[[ Source material, beginning ]]

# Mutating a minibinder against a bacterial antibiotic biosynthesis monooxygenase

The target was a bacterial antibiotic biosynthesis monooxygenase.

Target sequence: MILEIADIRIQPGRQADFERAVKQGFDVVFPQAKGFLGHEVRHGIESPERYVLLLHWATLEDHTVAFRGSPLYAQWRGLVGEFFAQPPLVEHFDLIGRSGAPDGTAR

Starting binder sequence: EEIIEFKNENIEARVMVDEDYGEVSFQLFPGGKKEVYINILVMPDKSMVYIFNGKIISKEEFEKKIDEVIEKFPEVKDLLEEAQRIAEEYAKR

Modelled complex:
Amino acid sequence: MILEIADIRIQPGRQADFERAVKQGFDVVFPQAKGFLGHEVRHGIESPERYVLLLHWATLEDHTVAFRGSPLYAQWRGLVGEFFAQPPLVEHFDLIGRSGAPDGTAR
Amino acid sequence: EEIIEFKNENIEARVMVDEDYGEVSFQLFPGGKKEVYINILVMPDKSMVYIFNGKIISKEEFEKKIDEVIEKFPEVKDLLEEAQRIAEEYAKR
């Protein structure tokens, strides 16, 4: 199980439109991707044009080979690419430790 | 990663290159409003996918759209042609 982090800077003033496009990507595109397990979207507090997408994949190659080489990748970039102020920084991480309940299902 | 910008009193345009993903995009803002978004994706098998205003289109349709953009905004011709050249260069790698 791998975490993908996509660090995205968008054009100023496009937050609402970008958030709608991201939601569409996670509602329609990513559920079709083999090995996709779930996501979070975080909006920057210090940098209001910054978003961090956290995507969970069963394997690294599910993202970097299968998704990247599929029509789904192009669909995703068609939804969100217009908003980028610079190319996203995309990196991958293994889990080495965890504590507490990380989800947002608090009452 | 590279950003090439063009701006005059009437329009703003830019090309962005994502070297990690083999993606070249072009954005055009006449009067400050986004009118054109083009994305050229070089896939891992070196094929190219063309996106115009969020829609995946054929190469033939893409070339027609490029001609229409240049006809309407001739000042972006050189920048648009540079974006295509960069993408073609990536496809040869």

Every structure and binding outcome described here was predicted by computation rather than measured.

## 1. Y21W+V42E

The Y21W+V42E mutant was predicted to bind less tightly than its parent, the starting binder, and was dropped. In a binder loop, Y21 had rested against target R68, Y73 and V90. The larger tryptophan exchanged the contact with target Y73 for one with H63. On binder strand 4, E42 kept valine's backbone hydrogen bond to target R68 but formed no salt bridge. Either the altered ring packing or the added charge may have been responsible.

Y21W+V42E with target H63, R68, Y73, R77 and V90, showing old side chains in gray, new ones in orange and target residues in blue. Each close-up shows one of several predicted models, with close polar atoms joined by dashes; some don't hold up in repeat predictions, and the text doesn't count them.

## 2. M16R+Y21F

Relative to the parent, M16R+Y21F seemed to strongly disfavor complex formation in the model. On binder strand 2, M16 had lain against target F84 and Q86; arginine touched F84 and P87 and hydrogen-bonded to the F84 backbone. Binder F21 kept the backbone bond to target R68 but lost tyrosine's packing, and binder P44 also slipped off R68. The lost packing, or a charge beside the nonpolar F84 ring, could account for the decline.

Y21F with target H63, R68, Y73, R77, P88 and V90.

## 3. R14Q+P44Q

[[ Source material, end ]]

What to work on: Find the lines of the listing above that hold "against". Please copy them.

Answer to this task:
# Mutating a minibinder against a bacterial antibiotic biosynthesis monooxygenase
The Y21W+V42E mutant was predicted to bind less tightly than its parent, the starting binder, and was dropped. In a binder loop, Y21 had rested against target R68, Y73 and V90. The larger tryptophan exchanged the contact with target Y73 for one with H63. On binder strand 4, E42 kept valine's backbone hydrogen bond to target R68 but formed no salt bridge. Either the altered ring packing or the added charge may have been responsible.
Relative to the parent, M16R+Y21F seemed to strongly disfavor complex formation in the model. On binder strand 2, M16 had lain against target F84 and Q86; arginine touched F84 and P87 and hydrogen-bonded to the F84 backbone. Binder F21 kept the backbone bond to target R68 but lost tyrosine's packing, and binder P44 also slipped off R68. The lost packing, or a charge beside the nonpolar F84 ring, could account for the decline.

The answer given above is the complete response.